Netflix sued over Bandersnatch's similarities to Choose Your Own Adventure

Angelo Anderson
January 11, 2019

It's doubtful that Netflix saw this one coming.

This is not the first time that Chooseco has gone to court over the use of "Choose Your Own Adventure". That basic idea has been translated into other mediums, like 1995's Mr. Payback, which let audiences vote on the outcome of the short film, and most recently with Bandersnatch, a film set in the Black Mirror universe and released by Netflix.

Netflix's hit thriller Black Mirror: Bandersnatch now has another twist: a lawsuit.

Bandersnatch, a standalone movie based in the Black Mirror series universe, is structured like a video game, where you, as the viewer, make choices for the characters onscreen.

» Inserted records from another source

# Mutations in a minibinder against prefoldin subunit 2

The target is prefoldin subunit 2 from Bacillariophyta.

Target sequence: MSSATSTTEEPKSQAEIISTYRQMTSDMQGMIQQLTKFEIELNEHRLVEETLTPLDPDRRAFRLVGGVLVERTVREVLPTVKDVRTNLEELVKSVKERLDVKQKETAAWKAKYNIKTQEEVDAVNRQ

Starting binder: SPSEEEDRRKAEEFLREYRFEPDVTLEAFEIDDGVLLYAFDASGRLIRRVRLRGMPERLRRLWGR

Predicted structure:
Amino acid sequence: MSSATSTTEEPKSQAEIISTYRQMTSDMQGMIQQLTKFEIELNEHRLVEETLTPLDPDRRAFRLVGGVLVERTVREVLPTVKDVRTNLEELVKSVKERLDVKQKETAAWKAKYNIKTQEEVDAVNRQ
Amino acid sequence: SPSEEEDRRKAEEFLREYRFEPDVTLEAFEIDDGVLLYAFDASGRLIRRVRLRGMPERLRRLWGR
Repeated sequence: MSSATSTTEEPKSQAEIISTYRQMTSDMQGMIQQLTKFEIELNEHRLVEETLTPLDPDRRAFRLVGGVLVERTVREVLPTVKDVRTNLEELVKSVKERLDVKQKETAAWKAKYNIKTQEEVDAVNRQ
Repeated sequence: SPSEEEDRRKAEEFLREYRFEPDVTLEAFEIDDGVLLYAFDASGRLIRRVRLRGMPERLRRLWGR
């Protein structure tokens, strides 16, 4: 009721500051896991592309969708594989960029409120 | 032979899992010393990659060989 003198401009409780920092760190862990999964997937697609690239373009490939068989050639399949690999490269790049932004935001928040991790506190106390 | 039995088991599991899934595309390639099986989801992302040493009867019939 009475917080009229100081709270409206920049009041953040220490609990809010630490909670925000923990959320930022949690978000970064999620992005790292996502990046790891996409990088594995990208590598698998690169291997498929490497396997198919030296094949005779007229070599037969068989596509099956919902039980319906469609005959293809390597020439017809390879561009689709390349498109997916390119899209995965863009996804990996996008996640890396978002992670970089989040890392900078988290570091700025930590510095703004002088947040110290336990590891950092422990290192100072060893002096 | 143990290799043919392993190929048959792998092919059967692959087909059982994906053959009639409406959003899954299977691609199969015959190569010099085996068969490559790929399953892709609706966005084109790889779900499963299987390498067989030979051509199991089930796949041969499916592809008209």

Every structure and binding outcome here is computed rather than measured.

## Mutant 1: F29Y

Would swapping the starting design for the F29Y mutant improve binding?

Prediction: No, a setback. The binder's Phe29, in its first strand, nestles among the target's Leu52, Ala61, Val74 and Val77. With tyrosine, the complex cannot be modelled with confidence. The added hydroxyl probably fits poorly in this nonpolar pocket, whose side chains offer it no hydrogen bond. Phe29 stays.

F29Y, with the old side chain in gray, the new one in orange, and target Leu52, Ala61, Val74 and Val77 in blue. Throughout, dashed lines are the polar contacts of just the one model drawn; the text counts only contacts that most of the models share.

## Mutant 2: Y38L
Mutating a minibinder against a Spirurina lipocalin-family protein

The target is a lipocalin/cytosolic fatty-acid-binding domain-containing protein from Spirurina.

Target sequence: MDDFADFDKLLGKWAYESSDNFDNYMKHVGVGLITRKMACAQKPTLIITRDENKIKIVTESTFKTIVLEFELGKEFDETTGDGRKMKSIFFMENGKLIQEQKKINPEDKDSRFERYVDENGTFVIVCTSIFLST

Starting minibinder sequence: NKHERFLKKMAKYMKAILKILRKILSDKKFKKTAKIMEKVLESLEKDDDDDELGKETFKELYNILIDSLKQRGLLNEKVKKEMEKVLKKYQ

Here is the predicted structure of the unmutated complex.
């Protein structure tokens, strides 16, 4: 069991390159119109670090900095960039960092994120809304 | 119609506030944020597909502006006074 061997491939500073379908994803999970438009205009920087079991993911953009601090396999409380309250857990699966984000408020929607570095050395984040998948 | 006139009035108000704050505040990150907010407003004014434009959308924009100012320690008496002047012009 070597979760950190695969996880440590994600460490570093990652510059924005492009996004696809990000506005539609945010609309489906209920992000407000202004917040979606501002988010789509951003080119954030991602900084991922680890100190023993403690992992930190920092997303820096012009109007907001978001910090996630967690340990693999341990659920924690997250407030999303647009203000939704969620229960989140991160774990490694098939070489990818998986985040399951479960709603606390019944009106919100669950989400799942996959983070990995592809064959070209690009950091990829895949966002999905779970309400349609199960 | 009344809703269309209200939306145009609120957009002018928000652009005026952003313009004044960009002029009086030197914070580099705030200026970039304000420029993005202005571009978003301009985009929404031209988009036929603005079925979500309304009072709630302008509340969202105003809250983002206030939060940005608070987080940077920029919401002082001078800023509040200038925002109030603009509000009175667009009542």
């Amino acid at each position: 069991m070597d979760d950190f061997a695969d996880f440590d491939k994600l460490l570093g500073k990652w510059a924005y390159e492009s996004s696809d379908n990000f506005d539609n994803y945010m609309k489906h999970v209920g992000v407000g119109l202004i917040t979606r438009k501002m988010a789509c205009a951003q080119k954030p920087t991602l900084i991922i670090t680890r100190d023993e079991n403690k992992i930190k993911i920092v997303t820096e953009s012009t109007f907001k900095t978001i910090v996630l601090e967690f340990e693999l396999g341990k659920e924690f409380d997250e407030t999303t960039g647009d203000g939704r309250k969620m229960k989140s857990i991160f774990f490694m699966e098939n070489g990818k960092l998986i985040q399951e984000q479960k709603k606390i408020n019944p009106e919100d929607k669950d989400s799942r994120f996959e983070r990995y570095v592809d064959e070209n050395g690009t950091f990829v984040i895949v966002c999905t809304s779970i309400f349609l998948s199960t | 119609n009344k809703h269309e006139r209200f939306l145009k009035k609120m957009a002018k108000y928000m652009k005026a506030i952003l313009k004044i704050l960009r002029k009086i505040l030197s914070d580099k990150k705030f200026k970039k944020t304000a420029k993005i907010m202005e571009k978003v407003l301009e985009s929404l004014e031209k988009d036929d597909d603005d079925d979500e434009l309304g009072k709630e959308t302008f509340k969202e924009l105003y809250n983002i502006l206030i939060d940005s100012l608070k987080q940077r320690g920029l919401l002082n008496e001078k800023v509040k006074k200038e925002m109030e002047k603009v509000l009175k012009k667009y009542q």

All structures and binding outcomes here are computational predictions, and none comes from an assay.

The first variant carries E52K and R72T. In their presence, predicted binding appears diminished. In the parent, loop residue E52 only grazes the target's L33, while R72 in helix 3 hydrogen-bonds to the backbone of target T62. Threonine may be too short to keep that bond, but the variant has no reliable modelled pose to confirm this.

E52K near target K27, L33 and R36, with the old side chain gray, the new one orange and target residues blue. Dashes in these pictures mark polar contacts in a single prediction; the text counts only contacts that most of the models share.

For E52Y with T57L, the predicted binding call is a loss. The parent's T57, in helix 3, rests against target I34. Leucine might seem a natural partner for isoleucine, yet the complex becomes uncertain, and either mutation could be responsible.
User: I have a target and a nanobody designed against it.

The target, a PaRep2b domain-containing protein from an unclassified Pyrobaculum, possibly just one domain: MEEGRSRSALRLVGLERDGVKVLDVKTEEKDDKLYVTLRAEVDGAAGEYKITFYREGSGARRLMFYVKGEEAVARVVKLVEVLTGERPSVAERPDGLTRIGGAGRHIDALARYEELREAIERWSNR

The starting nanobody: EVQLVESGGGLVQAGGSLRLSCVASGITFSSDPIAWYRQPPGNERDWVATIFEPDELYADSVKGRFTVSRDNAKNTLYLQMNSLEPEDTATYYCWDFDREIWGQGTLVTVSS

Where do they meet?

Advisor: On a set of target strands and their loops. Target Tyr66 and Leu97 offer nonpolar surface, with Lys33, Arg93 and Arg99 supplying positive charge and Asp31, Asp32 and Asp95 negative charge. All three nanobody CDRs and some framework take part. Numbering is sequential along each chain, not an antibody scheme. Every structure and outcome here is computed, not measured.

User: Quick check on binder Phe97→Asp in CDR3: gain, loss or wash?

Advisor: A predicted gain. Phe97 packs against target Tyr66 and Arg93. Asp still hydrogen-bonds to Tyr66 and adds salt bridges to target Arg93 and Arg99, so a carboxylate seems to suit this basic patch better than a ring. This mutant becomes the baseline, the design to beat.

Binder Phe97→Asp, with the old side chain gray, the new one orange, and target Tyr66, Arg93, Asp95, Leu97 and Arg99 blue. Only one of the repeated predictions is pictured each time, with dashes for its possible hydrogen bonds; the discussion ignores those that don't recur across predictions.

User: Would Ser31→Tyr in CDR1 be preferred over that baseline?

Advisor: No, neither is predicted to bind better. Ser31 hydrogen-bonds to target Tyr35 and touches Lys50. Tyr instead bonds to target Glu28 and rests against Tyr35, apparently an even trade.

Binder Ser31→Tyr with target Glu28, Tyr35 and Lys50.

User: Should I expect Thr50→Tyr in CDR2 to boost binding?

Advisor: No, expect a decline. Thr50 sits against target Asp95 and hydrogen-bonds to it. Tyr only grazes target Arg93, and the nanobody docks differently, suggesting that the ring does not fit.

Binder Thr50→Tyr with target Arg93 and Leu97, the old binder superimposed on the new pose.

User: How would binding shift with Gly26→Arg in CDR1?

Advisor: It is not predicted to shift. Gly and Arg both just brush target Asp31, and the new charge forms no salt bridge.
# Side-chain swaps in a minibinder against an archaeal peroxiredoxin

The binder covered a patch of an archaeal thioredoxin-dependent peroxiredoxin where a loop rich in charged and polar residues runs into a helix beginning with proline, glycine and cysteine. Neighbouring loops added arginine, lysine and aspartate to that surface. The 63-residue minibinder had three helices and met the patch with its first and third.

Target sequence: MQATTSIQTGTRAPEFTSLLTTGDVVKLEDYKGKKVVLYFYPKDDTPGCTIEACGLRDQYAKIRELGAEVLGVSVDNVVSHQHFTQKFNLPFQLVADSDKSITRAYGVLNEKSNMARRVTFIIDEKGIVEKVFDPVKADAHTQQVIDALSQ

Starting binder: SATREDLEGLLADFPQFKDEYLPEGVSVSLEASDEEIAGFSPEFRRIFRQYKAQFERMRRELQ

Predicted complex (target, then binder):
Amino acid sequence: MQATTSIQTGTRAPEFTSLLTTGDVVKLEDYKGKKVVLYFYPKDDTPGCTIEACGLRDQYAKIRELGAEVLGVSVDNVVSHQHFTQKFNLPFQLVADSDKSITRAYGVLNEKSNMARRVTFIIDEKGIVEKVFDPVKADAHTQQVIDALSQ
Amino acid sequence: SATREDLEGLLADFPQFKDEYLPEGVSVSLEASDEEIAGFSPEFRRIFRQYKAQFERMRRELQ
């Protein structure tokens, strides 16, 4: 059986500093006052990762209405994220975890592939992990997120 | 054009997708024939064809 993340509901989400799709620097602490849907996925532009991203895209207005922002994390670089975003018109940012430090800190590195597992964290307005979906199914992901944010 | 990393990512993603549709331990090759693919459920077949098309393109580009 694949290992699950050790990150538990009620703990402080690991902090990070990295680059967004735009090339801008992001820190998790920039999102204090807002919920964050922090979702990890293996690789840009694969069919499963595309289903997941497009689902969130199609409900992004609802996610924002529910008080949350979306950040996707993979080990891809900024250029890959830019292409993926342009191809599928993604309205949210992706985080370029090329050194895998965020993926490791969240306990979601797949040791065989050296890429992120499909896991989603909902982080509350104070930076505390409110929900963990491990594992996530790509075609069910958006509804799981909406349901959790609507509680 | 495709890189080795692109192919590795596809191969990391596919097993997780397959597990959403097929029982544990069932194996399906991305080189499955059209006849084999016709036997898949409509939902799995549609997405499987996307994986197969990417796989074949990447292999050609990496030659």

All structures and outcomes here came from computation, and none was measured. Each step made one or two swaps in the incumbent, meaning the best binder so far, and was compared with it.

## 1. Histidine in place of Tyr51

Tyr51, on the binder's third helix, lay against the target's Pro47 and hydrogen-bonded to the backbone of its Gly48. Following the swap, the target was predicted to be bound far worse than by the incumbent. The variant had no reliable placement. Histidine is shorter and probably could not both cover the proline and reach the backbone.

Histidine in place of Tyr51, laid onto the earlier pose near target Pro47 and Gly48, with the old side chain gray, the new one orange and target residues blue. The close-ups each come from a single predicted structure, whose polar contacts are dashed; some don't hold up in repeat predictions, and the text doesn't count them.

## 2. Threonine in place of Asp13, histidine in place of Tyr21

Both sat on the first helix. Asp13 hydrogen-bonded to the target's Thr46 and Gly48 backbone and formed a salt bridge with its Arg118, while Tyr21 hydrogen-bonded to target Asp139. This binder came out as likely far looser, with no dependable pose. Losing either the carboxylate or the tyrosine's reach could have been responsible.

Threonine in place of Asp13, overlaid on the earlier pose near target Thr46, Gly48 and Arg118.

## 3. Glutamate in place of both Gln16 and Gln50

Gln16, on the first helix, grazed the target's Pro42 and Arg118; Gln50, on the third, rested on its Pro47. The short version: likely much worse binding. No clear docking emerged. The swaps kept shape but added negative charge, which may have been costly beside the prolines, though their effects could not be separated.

Chooseco added that 20th Century Fox now holds an "options contract to develop an interactive series" and that Netflix has been actively pursuing the licence since 2016.

"Chooseco and Netflix engaged in extensive negotiations that were ongoing for a number of years, but Netflix did not receive a license", reads the complaint. When Dad asserts that the book must not be very good, as Stefan is always "flicking backwards and forwards" through it, Stefan explains, "No, it's a choose your own adventure book".

The lawsuit claims that Netflix "deliberately exploited" the brand awareness of the book series in order to launch the show.

"The misappropriation of our mark by Netflix presents an extreme challenge for a small independent publisher like Chooseco", said Shannon Gilligan, widow of Choose Your Own Adventure creator R.A. Montgomery, in a statement. Chooseco's complaint points to this fact as illustrative of its assertion that Bandersnatch has created confusion among viewers as to the extent of the affiliation between the episode and the iconic book series, thereby diluting its brand (which ceased publication in 1998).

Chooseco LLC is asking for at least $25 million in damages or profits (whichever is greater) from Netflix Inc., owing to alleged trademark infringement, false designation of origin, unfair competition, and trademark dilution.

A Netflix spokesperson declined to comment.